Your goal:
Would you count the lines of the listing that carry the word "beside"? Give only the resulting number.

Information shown:
****************

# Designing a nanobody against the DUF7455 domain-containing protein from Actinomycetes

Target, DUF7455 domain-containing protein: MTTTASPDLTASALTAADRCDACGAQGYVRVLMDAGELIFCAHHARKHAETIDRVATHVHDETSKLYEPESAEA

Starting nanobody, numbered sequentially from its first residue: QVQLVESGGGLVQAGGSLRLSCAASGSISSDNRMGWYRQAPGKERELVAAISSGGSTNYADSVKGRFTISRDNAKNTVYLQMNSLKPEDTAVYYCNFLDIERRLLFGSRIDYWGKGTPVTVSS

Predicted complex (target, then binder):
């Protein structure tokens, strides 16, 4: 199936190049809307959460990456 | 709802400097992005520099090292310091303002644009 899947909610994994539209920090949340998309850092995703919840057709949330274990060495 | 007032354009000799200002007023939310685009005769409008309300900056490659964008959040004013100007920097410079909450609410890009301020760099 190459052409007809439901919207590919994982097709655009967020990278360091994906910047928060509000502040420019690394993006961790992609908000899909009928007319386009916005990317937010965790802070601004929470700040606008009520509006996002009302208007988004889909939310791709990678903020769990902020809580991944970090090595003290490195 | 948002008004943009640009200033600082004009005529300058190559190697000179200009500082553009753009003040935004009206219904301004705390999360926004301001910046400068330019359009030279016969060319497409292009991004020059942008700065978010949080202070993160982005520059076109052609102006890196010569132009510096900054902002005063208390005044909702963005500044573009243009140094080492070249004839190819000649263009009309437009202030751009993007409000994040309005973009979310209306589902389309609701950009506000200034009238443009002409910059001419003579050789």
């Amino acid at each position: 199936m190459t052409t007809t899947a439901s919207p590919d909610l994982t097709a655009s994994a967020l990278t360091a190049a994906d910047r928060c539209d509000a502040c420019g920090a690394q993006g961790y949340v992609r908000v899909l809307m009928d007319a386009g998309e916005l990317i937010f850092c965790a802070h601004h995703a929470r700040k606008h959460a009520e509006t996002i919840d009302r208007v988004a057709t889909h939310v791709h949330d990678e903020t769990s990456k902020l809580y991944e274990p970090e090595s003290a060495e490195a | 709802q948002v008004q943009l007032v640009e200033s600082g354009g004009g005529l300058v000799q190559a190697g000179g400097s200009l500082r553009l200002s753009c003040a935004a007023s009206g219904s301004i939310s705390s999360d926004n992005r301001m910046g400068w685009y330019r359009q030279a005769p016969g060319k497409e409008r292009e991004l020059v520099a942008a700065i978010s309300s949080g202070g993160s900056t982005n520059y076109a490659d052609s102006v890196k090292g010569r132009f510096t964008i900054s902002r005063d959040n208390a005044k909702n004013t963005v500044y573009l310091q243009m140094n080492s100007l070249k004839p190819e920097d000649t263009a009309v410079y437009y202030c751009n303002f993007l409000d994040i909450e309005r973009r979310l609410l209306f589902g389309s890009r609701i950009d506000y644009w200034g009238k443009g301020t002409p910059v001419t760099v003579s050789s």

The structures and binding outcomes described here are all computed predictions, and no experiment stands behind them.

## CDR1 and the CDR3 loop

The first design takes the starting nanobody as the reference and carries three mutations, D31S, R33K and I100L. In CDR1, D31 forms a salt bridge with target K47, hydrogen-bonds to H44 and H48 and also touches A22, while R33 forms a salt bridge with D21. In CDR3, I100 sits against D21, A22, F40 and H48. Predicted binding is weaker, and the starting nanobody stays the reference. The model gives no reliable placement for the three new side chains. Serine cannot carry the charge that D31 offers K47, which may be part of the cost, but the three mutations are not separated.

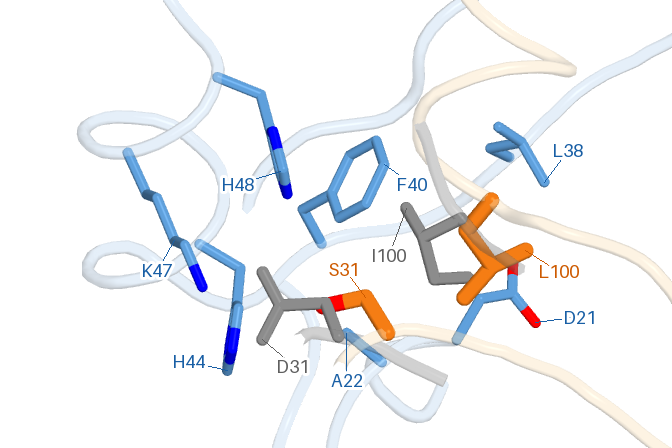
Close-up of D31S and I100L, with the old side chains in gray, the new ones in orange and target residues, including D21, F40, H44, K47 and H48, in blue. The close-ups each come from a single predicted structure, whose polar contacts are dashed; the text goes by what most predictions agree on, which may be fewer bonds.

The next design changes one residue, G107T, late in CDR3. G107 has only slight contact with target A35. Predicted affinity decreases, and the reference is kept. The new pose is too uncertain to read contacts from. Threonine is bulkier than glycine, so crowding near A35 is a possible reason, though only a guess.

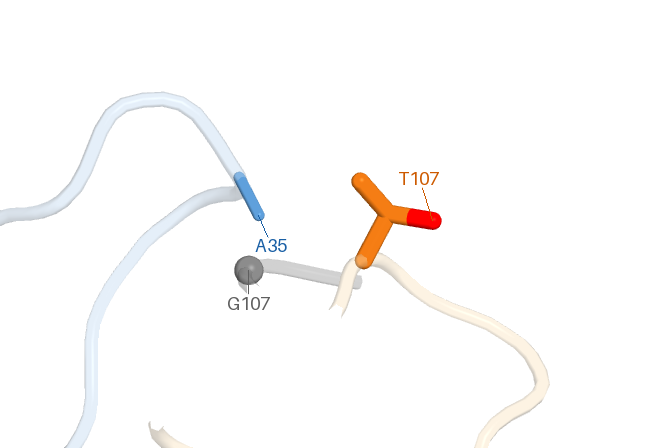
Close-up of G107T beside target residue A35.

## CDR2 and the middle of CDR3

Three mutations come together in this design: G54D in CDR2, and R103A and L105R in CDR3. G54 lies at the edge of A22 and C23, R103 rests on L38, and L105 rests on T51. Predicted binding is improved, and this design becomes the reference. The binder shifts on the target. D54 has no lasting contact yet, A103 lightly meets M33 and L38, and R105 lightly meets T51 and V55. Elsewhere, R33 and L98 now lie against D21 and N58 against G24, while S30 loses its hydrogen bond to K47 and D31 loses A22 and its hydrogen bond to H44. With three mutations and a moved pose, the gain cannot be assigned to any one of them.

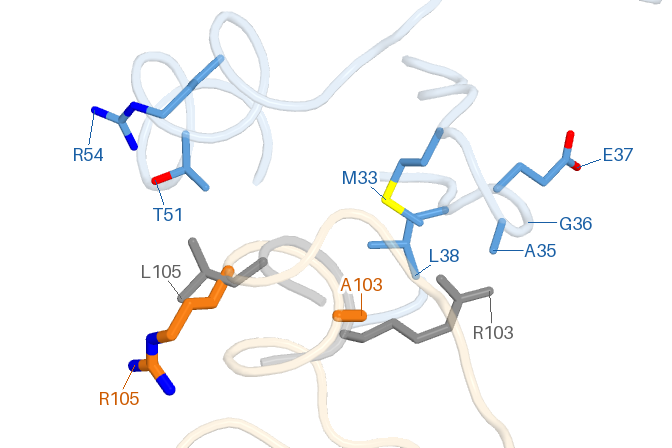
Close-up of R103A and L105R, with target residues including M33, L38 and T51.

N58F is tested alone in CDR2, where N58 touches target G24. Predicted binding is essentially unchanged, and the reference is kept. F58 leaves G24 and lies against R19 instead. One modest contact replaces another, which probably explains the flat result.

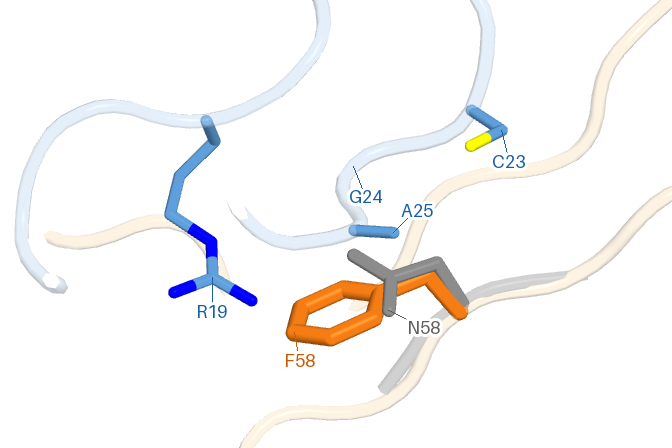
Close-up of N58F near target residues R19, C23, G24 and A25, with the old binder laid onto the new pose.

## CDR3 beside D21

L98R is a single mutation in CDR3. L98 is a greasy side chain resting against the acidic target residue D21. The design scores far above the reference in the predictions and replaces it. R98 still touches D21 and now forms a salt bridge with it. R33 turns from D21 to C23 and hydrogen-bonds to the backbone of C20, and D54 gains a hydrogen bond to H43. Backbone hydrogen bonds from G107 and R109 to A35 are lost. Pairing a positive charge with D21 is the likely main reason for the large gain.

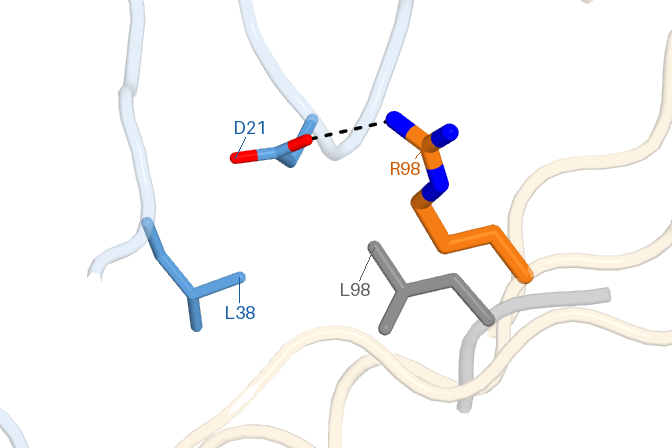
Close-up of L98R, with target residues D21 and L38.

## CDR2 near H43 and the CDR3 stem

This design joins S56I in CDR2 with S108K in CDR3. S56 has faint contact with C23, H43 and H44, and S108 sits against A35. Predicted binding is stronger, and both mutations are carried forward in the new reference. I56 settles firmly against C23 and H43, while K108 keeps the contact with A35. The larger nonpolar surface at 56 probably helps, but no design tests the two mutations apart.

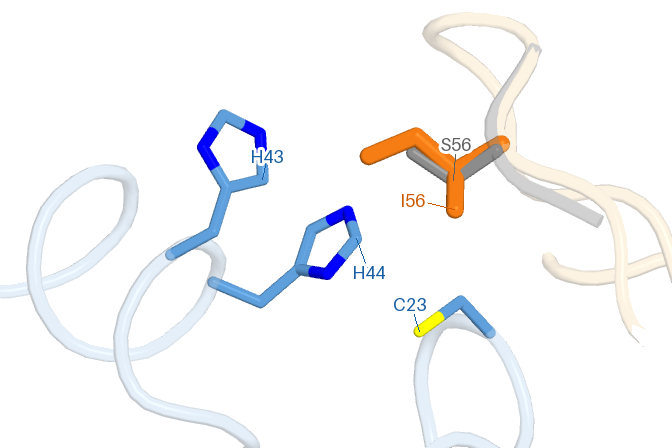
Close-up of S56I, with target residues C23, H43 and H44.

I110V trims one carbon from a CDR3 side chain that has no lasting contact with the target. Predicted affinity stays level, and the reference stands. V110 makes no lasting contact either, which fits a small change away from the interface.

****************

Task solution:
2